马车一路从公府门前驶向热街,随着嘈杂吆喝和欢笑声愈近,到了街口的小巷,停在槐树下。

众人下车,举目看去,被划出用以过节的街道张灯结彩,有贩卖月光纸、燃灯、面具、新酒、石榴蜜橘梨等鲜果,还有各种稀奇古怪的玩意。人声鼎沸,多是家人一道出来,或是男女借机同行。

“若是上元,会比这更热闹,到时我还带表姐一起来。”卫虞欣喜道。

曦珠笑着点了点头。

她有些模糊,也依稀觉得眼前之景虽很繁盛,但上元日确实更兴闹。

她们在些小摊前逛着。

卫虞兴致勃勃地看过那些对她而言,实在不值什么的廉价东西。

但最喜的还是吃食。

一路走过,买了好些吃的,撑地有些难受,又让丫鬟去买消食的酸梅汁。

接着朝前走,遇到叫卖鲜花的,卫虞买了支朱槿戴于发髻,而曦珠要的是一支素色玉簪。

走走停停,在拥挤里,又看过小半个时辰的杂戏,舞剑吞火,都有些乏了,便要回去。

改走另条路,顺道最后逛逛。

登上石桥,俯看河流中游经的画舫,尽是丝竹玩笑声,有歌女在弹唱曲调,悠扬婉转。

才过桥面,就遇到连在一处的几个套圈摊子。

卫虞想玩,卫朝也嚷着说要。

卫虞偏头问:“表姐要玩吗?”

曦珠笑着摇了摇头道:“你们玩就好,我不用。”

买了四十个圈,每人二十个。

扔过一轮,却只得个不知什么材质的盆景摆件。两人都没得到想要的物件。

又再买了些圈,这回卫朝倒是套到了小木剑,若非仆妇说怕伤到人,拿在手里只差要舞起来,又去拉卫虞的手,说:“姑姑,我帮你,我套的比你准!”

卫虞有些气败,索性将剩下的九个圈给他。

卫朝便自信满满地对玉色手串扔去。兴许是价贵些,才摆地远了,前头还有一个花瓶挡住。

连着七次,都没扔中,只有最后一个圈了。

卫朝的小脸上也焦急起来,迟迟伸手去试位置,都没敢扔。

曦珠低头见他样子,想起上辈子卫陵曾教她投掷的法子,开口道:“阿朝,拿来给我试试。”

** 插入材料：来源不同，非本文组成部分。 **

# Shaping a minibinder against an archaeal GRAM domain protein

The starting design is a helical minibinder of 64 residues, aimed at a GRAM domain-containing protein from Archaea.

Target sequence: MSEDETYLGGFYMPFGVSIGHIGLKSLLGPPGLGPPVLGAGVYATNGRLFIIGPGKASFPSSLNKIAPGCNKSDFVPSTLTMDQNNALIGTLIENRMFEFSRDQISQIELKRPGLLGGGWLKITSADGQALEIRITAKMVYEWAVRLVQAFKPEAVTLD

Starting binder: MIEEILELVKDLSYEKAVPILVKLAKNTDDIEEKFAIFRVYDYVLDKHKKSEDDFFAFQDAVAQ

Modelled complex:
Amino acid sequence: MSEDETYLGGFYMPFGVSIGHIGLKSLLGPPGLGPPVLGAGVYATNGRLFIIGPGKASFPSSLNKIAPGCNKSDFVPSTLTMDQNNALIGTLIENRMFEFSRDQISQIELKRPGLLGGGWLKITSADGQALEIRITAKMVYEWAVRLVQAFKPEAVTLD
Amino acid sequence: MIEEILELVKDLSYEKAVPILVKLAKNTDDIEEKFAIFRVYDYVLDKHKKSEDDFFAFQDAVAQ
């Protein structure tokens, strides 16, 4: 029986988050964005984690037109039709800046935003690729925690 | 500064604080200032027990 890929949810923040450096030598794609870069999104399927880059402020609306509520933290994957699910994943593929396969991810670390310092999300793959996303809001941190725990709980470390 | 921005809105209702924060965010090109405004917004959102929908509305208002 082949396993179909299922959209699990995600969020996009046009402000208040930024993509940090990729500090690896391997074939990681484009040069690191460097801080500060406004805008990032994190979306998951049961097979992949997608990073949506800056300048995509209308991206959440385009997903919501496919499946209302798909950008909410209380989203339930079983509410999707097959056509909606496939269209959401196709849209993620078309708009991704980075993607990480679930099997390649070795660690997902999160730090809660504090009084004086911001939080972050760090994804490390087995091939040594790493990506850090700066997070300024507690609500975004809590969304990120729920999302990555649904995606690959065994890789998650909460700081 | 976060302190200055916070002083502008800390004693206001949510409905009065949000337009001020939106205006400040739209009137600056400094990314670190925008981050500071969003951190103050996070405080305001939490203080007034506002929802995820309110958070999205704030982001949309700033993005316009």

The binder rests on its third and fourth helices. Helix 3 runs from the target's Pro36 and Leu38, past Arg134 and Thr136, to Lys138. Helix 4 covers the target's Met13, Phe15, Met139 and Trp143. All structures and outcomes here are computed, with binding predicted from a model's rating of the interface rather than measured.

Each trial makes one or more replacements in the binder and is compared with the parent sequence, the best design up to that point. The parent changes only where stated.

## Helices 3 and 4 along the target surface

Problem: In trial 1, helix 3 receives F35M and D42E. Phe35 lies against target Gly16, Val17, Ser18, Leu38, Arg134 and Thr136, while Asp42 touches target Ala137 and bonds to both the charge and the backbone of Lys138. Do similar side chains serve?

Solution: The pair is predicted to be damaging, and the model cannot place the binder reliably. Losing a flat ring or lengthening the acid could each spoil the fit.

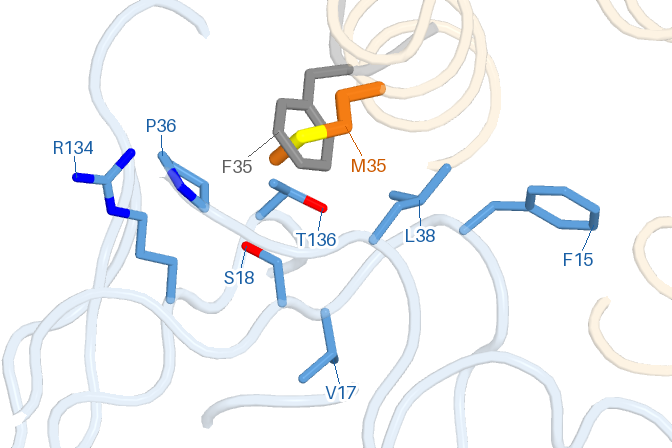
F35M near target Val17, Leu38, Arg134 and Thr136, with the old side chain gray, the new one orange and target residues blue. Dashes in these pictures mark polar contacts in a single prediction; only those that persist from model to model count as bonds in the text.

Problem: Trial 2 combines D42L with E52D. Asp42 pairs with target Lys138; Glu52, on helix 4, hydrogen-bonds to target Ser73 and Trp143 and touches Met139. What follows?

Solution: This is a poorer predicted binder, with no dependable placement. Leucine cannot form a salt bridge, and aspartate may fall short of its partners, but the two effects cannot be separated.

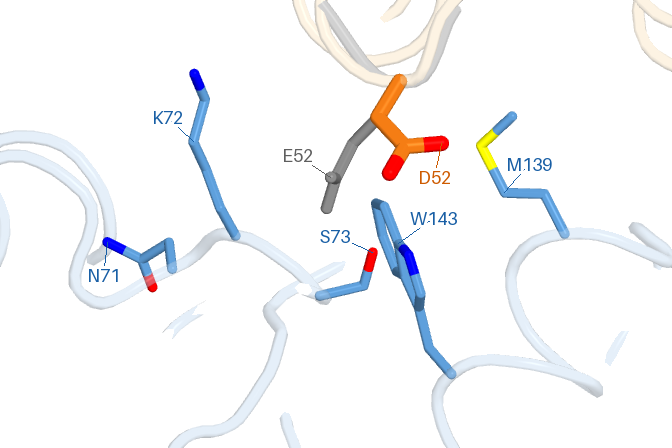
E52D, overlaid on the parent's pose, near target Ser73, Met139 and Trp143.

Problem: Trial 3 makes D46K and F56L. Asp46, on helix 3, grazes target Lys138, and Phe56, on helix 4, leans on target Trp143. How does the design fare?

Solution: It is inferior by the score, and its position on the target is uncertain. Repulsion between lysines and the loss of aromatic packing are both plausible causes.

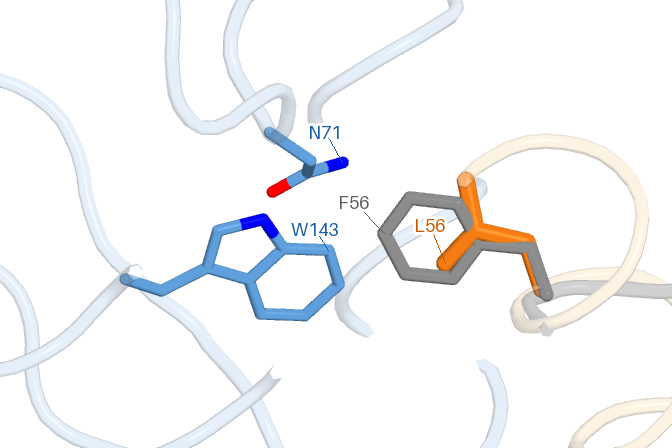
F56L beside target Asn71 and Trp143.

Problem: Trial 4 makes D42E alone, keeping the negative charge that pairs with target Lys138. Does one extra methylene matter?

她接过卫朝手里的圈,站偏些,试着距离,沉气间,手一松,轻巧地丢出去,银圈在风中滚过,掉落地面,正中那个玉色手串。

摊主颇为吃惊,这样刁钻的角度,都能套住。

接着就是叹气拍大腿,这晚是要亏了啊!

卫虞接过手串,登时满面笑容去抱她胳膊,道:“多谢表姐!”

卫朝也眨着亮晶晶的眼道:“好厉害,和三叔叔一样!”

曦珠的笑蓦地止住。

她看到一个人正站在石桥上望过来,桥栏上悬挂的花灯,将他蕴藉风流的眉眼晕染地有些模糊,瞧不清神情。

他都看见了吗?曦珠脸上的笑收敛起来。

卫陵自入了街,就一直在找人。

按着卫虞和卫朝应当会去的摊子找,转了近乎一圈,想着这个时辰,该不会已经回去,后悔起去了群芳阁,却远远地看到一道素色身影,匆乱而行的脚步停住,走上了桥。

正要过去,就见表妹扔套圈的手法过于眼熟。

转瞬之间,就想明白过来。

这与他投壶时的法子一样。

卫虞见表姐顿住,顺着她的视线看去,就见是三哥。她挥了挥手,喊道:“三哥,这儿!”